- Our product development services start with a comprehensive regulatory assessment to determine the classification of your medical product and the FDA regulatory requirements to get your product to market. If you anticipate an international market first, we can advise on regulations in the countries of your preference.
- Our product development services will lay out your project plan or work with your planners to define your milestones and most efficient development path.
- Based on the project plan we can help you to determine the budget for product development.
By working “virtual”, you can keep your start-up costs low.
- Using our client portal, your support team can maintain real-time current documents and team minutes as easily as maintaining files on their own computer.
Medical device development can be a national and international endeavor and we know how to work literally around the globe, 24 hours a day.
- We help you define the input requirements (customer needs), the potential design risks and help to plan the design verification and validation requirements.

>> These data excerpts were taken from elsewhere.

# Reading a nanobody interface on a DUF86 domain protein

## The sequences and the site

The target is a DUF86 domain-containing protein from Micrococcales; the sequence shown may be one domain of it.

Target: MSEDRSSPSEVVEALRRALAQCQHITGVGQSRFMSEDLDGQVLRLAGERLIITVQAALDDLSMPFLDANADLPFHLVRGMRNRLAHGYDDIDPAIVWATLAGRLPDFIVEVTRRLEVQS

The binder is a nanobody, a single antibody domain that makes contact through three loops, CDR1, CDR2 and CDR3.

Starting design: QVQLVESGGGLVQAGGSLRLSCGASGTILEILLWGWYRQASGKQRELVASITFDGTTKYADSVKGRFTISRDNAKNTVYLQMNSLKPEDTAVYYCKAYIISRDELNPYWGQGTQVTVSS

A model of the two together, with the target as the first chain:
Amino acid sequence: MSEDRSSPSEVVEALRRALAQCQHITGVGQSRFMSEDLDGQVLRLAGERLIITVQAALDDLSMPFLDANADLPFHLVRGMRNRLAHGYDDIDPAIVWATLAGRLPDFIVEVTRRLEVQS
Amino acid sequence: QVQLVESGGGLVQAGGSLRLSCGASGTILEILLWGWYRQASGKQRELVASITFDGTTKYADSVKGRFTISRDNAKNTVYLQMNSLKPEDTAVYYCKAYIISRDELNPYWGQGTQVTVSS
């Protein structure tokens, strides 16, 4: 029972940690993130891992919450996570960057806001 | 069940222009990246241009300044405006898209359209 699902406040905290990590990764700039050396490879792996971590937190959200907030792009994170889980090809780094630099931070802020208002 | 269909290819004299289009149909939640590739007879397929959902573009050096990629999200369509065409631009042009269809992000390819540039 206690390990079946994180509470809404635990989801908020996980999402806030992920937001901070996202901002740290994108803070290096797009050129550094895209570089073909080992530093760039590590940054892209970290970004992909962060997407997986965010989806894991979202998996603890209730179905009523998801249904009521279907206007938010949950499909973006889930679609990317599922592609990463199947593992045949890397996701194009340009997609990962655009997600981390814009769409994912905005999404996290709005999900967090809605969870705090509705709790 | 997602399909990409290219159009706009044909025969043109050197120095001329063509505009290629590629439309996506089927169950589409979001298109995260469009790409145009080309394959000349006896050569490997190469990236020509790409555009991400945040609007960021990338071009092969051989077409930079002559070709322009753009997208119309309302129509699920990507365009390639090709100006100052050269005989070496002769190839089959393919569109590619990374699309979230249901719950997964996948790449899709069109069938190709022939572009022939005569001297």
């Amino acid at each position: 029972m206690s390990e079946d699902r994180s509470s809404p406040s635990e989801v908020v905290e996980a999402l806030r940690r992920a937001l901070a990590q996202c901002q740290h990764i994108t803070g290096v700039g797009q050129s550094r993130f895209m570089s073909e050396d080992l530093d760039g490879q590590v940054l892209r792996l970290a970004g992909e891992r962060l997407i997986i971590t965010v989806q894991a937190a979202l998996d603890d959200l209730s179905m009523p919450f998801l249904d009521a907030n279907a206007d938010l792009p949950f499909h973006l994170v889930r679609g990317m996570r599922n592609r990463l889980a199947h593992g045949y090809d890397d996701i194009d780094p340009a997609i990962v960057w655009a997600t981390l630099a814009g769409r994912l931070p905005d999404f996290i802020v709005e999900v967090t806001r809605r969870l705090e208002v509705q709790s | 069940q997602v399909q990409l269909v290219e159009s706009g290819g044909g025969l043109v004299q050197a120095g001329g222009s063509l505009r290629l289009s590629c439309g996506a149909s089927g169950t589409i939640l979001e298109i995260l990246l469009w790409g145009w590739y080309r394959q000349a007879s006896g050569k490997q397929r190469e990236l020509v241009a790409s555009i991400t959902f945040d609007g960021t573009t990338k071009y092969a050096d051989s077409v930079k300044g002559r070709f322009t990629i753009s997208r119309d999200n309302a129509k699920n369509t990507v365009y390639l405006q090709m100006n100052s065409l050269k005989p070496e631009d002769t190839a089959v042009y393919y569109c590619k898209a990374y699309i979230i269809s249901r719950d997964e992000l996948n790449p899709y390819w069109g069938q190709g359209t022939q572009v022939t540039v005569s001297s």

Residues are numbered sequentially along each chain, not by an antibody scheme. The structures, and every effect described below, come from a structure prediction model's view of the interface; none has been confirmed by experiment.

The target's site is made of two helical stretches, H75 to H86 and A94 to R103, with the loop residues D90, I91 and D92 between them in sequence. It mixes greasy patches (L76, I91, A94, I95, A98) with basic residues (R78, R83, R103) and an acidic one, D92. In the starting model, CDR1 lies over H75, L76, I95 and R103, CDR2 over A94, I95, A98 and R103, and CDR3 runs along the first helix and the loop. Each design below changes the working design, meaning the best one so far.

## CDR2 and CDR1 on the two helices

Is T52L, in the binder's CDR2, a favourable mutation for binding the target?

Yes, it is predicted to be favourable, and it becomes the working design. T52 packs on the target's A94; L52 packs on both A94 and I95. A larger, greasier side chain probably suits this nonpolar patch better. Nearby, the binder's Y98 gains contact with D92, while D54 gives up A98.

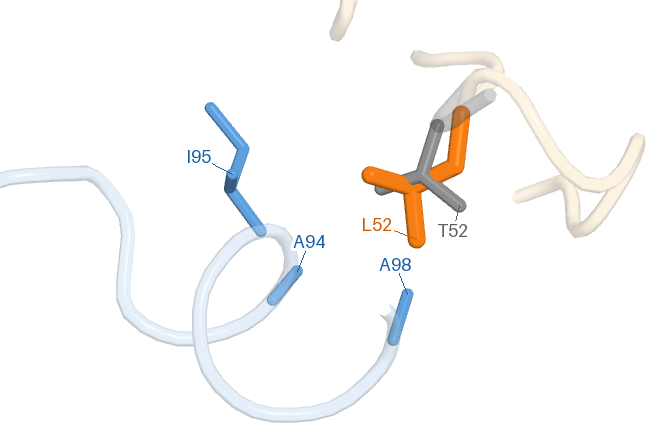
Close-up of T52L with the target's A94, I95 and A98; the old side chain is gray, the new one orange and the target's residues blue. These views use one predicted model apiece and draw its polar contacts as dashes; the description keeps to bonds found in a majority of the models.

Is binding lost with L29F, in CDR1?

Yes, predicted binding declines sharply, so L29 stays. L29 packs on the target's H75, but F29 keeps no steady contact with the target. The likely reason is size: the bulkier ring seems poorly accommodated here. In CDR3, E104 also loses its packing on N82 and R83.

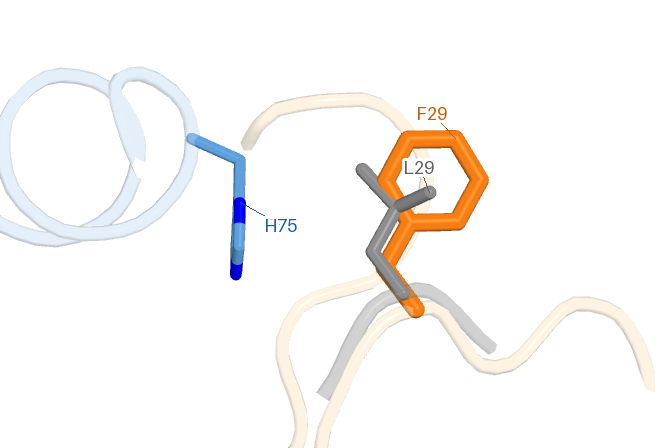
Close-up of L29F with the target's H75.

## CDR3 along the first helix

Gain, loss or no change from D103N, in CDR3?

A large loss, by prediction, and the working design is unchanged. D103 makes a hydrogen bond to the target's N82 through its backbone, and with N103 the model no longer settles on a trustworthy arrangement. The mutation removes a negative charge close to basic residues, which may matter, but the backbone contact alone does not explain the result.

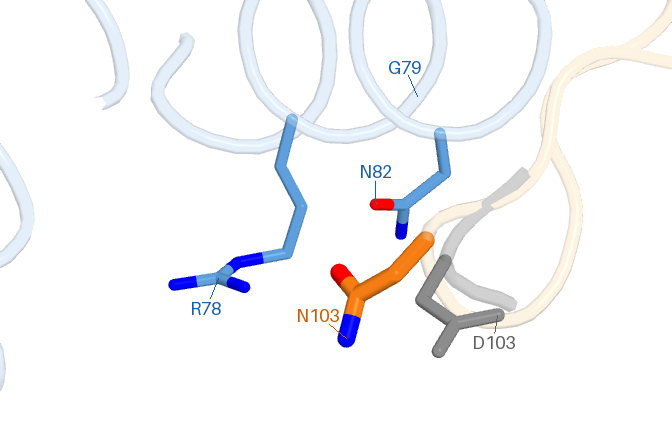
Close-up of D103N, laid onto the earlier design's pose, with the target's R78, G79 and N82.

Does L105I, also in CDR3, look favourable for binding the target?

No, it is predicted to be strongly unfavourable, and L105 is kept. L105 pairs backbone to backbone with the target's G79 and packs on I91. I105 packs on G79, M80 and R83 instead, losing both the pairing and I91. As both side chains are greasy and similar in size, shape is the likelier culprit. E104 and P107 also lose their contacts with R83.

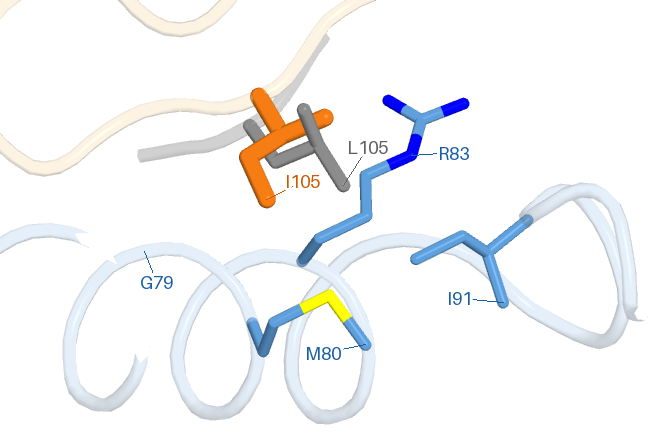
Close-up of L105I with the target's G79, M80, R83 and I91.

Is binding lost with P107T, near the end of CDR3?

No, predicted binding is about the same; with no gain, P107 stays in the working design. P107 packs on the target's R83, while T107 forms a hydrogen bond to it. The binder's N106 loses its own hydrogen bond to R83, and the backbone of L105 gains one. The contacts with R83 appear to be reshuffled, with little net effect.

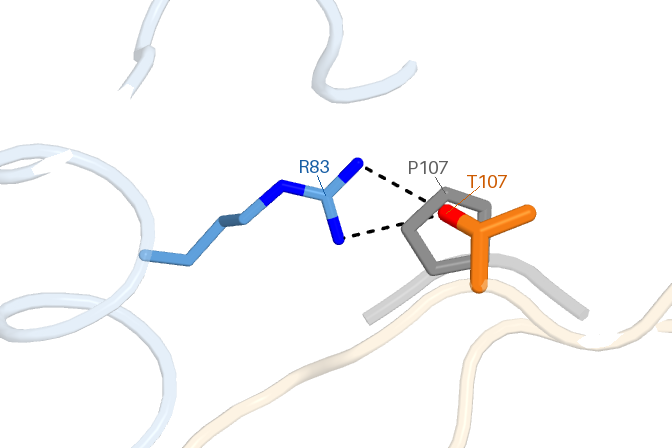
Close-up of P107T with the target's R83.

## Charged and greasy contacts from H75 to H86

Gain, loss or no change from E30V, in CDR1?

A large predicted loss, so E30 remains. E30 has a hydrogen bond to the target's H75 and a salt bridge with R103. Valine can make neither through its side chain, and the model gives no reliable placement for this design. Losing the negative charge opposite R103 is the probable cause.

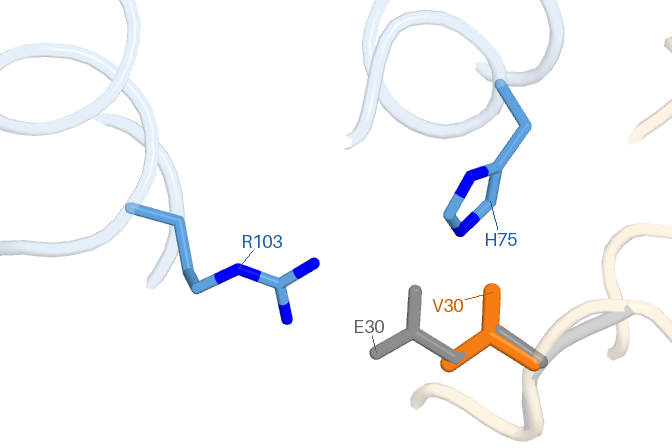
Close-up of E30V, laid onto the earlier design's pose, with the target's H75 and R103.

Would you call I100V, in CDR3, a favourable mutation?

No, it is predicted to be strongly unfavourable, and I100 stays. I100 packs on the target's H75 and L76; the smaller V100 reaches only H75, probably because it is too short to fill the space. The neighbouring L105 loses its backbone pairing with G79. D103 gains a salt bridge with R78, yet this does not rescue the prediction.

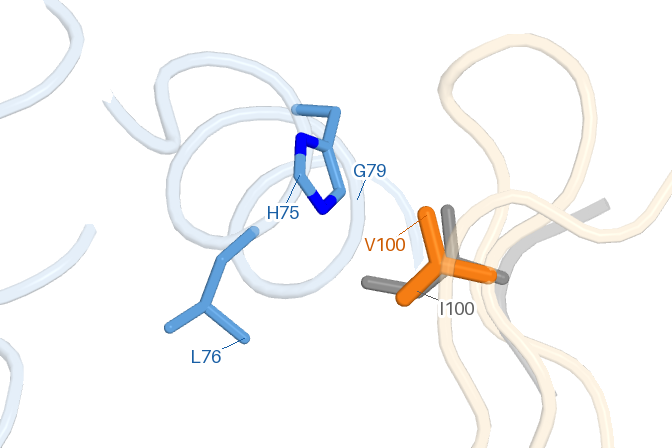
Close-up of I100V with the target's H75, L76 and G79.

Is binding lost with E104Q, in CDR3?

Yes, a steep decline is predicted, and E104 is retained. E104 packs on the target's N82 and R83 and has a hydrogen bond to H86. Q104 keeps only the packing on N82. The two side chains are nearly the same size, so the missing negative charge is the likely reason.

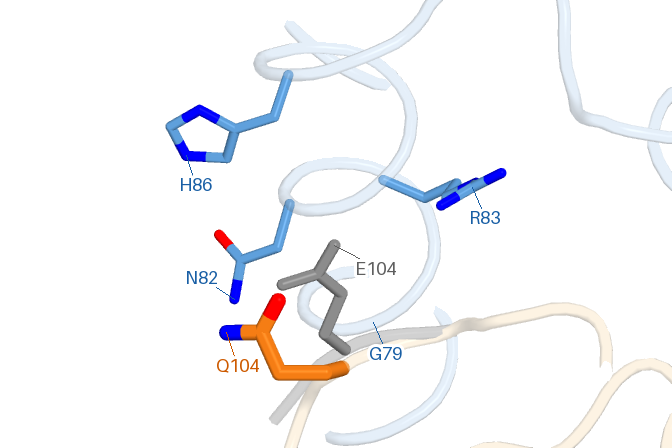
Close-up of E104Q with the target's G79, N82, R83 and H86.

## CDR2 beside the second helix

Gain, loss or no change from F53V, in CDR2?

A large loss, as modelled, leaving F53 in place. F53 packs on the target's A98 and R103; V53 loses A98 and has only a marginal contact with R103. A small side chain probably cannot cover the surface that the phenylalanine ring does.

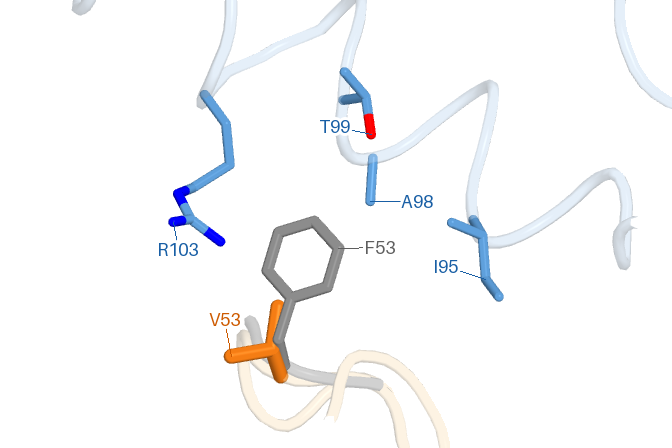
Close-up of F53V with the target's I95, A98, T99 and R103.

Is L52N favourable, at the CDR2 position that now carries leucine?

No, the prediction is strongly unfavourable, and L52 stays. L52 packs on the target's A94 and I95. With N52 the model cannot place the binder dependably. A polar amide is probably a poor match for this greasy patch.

- Your medical product may require preclinical (animal) studies, third-party standards assessment or even a clinical study.
- Your medical product may require customized software, qualified biomaterials, electrical safety testing, packaging and sterilization or various types of supporting technologies to meet your customer requirements.
- Where you need expert services and specialty skills, we tap into our network of seasoned contractors to help you get the job done right. We work to define the deliverable documentation that you need to demonstrate your product works as intended and is suitable for regulatory applications.
- Success for your new venture may require connections. You may need a business development advisor, introductions to investors or a “exit strategy” to pull together all the pieces. Start-up companies can find it difficult to know who to talk to and who to trust. We can help you take the worry out.
- For example, did you know that a contract manufacturer of a medical product must be registered with the FDA? Did you know that many materials used in medical devices can be purchased from suppliers who have already pre-qualified the material safety, which can save you tens of thousands of dollars?
With over thirty-years of experience in medical device technology, Paladin Medical knows how to get it done. From design to production, we can guide you through the process of selecting materials and contractors as well as meeting your medical development regulatory obligations.